Common Operations of window 1 and window 2:
1. select @ tx_isolation;
2. set tx_isolation = 'read _ committd ';
Window 1 operations:
1. start transaction; start a cross transaction
2. update student set age = '70' where d_id = '000000 ';
3. commit; only submitted here. The submitted data will be re-viewed in step 3 of window 2.
Window 2 Operations
1. start transaction; start a cross transaction
2. select * from student; no data updated in window 1 is displayed.
3. select * from student; the updated data can be seen only after three steps are submitted in window A to avoid dirty reading.
Repeatable Verification
One mysql instance opens two windows, and both parties start a transaction.
Phantom read:
Definition: the same transaction T1, in two different time periods, for example, 1 2, the number of records obtained by executing the query statement on the same day is different. It is called phantom read.

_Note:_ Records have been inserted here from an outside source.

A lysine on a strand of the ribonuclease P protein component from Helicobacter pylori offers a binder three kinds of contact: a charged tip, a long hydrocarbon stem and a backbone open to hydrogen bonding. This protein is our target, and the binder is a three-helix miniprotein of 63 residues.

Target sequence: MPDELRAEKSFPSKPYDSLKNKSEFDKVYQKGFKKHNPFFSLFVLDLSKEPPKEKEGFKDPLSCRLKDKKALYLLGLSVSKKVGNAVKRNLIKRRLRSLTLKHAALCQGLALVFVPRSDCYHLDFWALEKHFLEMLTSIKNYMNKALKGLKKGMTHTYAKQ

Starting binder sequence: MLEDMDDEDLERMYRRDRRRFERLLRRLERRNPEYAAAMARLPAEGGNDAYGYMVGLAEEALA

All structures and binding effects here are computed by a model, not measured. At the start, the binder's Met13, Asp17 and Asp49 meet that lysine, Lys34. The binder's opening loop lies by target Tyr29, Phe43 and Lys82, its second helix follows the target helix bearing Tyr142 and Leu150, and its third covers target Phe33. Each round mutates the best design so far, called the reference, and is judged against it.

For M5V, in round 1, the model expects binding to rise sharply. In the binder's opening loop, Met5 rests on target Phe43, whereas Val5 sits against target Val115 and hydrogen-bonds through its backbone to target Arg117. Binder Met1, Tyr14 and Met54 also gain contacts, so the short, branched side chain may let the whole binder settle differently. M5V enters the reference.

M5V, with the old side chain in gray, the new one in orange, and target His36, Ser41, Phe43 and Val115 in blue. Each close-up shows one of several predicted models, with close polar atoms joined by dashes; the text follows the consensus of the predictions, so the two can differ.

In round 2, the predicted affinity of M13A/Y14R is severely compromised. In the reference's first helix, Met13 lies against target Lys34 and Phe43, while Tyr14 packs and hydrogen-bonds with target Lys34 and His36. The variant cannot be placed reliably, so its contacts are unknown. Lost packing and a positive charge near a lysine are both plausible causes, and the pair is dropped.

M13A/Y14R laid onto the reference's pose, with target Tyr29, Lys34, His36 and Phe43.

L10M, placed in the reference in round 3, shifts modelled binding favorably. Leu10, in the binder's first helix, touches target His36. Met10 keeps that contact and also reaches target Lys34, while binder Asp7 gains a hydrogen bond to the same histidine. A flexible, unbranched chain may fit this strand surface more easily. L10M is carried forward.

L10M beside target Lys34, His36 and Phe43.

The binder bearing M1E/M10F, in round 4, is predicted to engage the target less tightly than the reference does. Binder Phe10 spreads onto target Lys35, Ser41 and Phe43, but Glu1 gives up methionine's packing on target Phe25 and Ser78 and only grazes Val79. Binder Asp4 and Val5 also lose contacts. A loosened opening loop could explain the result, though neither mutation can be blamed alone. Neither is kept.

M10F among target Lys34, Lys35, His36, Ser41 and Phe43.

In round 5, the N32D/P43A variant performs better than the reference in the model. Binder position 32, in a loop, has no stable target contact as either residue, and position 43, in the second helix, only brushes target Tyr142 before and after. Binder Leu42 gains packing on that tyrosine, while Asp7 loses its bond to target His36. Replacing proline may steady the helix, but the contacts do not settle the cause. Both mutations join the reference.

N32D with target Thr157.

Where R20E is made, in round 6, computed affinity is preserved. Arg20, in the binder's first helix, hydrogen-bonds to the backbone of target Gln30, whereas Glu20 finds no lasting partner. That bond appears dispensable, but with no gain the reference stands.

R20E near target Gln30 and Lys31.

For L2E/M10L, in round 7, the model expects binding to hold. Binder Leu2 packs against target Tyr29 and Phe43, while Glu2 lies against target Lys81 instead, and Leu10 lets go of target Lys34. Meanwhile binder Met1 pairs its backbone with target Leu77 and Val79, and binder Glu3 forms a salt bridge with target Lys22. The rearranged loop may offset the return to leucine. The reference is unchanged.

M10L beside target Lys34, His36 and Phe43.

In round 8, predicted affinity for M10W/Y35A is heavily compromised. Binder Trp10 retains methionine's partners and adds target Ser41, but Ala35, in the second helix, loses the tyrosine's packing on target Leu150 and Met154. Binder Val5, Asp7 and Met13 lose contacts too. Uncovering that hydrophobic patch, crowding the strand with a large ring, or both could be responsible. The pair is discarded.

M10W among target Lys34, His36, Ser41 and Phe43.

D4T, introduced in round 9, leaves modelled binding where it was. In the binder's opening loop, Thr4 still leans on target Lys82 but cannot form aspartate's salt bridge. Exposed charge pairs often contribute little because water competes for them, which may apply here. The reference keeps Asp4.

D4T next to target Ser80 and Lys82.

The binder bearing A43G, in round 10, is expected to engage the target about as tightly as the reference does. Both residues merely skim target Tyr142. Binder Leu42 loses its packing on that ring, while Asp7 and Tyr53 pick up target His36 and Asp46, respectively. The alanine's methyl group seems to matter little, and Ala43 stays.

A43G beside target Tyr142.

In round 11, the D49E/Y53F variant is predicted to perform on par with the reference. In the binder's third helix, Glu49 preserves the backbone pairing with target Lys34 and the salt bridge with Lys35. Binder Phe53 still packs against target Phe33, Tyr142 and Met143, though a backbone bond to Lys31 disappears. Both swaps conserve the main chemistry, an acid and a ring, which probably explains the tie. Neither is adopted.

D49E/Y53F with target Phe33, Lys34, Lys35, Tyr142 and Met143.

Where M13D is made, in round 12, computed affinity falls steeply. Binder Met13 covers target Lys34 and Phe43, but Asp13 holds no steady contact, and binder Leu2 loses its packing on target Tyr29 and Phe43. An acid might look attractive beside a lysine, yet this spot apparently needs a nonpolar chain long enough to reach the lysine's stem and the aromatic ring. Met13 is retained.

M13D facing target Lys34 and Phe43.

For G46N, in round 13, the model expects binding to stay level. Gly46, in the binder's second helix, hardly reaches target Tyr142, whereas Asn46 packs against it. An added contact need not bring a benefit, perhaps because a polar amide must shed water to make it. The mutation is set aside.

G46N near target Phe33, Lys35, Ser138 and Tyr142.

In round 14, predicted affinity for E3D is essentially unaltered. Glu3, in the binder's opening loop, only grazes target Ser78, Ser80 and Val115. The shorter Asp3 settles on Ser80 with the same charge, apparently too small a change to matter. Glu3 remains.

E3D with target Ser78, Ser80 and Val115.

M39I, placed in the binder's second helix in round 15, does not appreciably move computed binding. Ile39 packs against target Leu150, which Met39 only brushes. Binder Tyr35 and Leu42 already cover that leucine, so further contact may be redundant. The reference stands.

Common Operations of window 1 and window 2:
1. select @ tx_isolation;
2. set tx_isolation = 'repeatable-read ';
Window 1 Operations
1. start transaction; start a cross transaction
2. update student set age = '60' where num = '10 ';
3. commit;
Window 2 Operations
1. start transaction; start a cross transaction
2. select * from student; no data updated in window 1 is displayed.
3. select * from student; 1 commit; no updated data in window 1 is displayed.
4. commit; 2. The data updated in window 1 is displayed after the window is submitted.
Verify serializable
One mysql instance opens two windows, and both parties start a transaction.
Common Operations of window 1 and window 2:
1. select @ tx_isolation;
2. set tx_isolation = 'serializable ';
Window 1 Operations
1. start transaction; start a cross transaction
2. update student set age = '60' where num = '10'; cannot be executed. It can only be executed after window 2 2 is submitted!
Window 2 Operations
1. start transaction; start a cross transaction
2. commit; Submitted here. update in window 1 can be executed successfully. This is serializable!
Cause:
When two transactions simultaneously modify the same data, one party must first commit. Otherwise, the read/write operations are blocked.